By Karen Muensterman

Many years ago, my family was on a flight to Disney World in Orlando.  I dislike flying and usually listen to music with my eyes closed to distract myself from the idea that I am only 39,000 feet away from a tragic ending.  On this particular flight, however, my three children served as ample distraction, keeping up a constant stream of bubble- gum-scented questions and demanding that I look out the window to see the rapidly receding ground.    

            After we had attained cruising altitude, my seven-year- old daughter, sitting directly behind me, leaned forward and popped a bubble in my ear.

            “Where are the lines?” she demanded.

            “What lines?”  I asked.

            “The ones between the states!” she exclaimed.  “I thought there would be lines, like when you look at a map. But look, there’s no lines at all.”

            I looked through the small, cold pane of glass and realized she was right.  The ground below was dappled in sunlight and shadow, the colors blurring together like a Monet watercolor.  There was nary a line in sight.

            In today’s world, we are very slowly moving away from a view of life where everything has sharply defined boundaries.  The lines between races, cultures and religions are much less defined than they were in centuries past.

In today’s world, men are much more likely to embrace what were once traditional female roles, such as nurturing children, and women are just as likely as men to have demanding careers. In scientific fields like medicine, definitive boundaries are shifting, as states of mental and physical health, and even the stages of life itself, are now acknowledged as existing on a spectrum.  

This blurring of lines causes great fear for people who have always operated within themWhen the boundaries in our lives fade, our view of our fellow human beings can expand.Blurring boundaries can increase our compassion and open our eyes to the unity that exits both within and beyond all of our differences. 

In Ephesians 2: 11-22, St. Paul gives us a beautiful vision of Christ as the unifier – the one who, “with his own body, broke down the wall that separated them and kept them enemies,” the one who “abolished the Jewish Law, with its commandments and rules, in order to create out of the two races one new people in union with himself, in this way making peace.”
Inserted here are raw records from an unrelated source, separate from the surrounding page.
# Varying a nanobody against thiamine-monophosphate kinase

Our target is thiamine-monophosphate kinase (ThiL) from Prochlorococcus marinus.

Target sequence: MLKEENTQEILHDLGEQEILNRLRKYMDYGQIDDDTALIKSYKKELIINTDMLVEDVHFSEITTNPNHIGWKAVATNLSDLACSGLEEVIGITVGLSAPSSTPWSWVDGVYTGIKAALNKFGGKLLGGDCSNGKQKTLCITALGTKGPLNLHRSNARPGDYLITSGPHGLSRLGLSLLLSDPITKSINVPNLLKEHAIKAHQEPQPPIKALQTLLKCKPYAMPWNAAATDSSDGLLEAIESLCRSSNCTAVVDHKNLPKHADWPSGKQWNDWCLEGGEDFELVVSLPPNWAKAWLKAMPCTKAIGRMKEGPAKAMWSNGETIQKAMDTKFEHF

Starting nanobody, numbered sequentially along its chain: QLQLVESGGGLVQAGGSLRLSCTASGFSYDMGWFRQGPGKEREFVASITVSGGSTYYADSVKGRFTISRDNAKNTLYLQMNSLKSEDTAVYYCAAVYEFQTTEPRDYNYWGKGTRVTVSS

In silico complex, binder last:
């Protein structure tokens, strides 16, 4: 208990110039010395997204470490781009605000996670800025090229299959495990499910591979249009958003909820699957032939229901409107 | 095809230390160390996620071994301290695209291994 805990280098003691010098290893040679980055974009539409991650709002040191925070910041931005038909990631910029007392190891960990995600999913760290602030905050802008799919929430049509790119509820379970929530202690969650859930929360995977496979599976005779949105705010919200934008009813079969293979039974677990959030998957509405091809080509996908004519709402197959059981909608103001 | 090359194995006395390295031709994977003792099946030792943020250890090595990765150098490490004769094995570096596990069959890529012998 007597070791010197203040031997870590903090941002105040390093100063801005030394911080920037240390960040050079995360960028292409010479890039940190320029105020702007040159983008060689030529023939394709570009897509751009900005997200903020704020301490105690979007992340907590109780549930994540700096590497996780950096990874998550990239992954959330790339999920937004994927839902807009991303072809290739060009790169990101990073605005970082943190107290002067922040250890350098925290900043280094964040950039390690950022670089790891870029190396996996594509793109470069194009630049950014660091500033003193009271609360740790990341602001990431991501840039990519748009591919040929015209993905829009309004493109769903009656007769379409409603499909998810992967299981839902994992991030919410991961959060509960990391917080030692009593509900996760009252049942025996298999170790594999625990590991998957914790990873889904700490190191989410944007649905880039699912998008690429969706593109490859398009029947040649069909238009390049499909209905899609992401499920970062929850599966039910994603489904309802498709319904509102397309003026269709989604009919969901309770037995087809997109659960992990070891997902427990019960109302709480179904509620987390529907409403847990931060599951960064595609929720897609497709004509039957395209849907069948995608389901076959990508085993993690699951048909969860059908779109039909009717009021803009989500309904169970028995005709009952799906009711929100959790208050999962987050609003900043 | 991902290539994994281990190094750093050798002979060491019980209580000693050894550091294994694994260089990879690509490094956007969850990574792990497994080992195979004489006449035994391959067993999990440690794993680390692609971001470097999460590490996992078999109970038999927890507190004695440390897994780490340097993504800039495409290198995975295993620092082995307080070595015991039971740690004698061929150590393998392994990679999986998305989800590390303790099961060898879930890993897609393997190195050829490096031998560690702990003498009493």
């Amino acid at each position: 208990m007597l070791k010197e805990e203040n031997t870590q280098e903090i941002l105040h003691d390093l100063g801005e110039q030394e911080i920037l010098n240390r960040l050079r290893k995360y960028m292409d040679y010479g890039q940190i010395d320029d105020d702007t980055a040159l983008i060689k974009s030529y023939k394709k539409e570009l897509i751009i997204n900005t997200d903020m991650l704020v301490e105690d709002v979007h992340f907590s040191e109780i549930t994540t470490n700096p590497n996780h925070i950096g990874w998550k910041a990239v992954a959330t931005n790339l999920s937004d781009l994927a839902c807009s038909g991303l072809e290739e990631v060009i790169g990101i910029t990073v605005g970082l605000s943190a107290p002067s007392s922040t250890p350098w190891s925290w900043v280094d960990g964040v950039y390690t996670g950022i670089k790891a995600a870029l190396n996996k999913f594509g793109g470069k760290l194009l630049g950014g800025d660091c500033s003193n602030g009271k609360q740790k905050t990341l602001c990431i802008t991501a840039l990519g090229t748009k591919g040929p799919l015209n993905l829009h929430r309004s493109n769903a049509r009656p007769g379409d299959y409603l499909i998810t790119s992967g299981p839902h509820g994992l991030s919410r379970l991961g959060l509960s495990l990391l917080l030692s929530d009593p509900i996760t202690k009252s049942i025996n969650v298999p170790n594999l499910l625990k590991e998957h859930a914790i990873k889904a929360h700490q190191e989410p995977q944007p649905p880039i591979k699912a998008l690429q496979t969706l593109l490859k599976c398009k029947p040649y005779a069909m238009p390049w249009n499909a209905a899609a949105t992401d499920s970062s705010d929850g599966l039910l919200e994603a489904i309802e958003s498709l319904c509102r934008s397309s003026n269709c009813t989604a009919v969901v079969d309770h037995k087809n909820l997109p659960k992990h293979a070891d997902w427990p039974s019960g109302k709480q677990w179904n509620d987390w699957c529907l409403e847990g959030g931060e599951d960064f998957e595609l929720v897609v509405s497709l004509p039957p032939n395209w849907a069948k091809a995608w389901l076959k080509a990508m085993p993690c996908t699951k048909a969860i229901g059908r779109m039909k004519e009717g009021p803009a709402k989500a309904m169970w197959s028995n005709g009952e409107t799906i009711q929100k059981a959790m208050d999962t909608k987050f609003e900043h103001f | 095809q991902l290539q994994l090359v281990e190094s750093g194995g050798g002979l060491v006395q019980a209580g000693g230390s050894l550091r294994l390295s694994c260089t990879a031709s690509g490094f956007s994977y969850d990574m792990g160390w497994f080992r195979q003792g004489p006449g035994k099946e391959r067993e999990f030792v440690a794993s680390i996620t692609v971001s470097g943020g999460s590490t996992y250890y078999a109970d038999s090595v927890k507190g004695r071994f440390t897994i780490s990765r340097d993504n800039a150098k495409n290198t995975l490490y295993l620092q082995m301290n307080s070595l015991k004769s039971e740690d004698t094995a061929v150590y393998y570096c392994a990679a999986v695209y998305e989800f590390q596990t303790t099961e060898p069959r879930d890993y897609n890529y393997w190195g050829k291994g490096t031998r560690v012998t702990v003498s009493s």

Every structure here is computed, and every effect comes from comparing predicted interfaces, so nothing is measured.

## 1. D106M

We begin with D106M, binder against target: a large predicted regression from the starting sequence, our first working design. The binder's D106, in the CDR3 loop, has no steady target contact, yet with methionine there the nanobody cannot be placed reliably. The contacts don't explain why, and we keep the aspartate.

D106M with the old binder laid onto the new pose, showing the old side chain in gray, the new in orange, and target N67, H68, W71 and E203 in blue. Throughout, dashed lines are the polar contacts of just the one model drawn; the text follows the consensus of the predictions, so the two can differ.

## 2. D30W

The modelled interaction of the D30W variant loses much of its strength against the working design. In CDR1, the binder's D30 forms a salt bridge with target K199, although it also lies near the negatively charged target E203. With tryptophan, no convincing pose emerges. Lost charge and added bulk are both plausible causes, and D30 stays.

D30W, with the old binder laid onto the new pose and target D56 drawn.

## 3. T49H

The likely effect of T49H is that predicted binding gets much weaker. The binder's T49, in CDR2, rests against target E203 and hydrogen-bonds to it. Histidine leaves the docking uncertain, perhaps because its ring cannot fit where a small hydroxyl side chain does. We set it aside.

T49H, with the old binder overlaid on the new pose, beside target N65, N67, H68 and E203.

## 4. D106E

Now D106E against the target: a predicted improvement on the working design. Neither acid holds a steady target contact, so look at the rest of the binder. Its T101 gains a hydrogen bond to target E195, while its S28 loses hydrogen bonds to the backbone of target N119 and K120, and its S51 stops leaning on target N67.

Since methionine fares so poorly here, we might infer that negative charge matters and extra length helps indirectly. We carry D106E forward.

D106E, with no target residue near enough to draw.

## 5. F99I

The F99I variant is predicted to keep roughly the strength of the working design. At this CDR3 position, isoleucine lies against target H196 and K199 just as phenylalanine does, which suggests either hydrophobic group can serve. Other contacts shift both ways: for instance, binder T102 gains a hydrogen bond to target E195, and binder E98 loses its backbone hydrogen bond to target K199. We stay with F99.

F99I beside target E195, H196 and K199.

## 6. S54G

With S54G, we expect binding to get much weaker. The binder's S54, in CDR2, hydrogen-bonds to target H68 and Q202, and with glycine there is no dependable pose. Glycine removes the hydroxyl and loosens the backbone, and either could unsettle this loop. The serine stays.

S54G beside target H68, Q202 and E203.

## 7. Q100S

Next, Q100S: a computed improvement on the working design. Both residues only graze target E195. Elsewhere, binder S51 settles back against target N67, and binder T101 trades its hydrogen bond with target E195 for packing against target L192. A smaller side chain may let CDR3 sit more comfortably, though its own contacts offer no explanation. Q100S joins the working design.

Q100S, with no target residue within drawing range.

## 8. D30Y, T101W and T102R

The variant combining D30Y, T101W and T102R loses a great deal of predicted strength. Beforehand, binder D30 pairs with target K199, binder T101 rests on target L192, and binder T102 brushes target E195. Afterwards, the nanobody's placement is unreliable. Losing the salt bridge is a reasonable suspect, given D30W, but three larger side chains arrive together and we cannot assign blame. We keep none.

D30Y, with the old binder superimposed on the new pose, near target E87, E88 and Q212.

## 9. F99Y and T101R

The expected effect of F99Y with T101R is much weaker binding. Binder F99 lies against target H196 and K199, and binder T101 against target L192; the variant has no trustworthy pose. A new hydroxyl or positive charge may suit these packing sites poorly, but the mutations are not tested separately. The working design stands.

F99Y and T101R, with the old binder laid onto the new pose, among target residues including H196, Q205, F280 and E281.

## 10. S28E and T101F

Someday far into the future, I think humanity will look back on the suffering caused by the lines drawn between races and religions, between countries and cultures, and wonder why it took so long for us to see that we are all sacred beings created by a loving God who rejoices in our differences but loves us all the same. Keeping people firmly separated according to their ethnicity or belief systems might seem to make life easier, but it also causes us to separate ourselves from our shared emotions and our shared humanity. This separation can result in ugly consequences.

It is almost impossible these days to open a newspaper and not be reminded that humanity is only one nuclear button away from a sudden tragic ending. In times of fear, it is natural for us to try to reinforce our barriers, but St. Paul reminds us that our salvation does not lie in reinforcing the walls between us, but in bringing them down.

In this new year, as we continue to move farther into the idea of all of life being interconnected, may we remember these words from St. Paul: “In union with Him, you too are being built, together with all the others, into a place where God lives through his Spirit.” (Ephesians 2:22)

May the Spirit of God, which transcends all boundaries, move us beyond our fears and above our prejudices, so that we might all attain, even for just a moment, a glorious God’s eye view.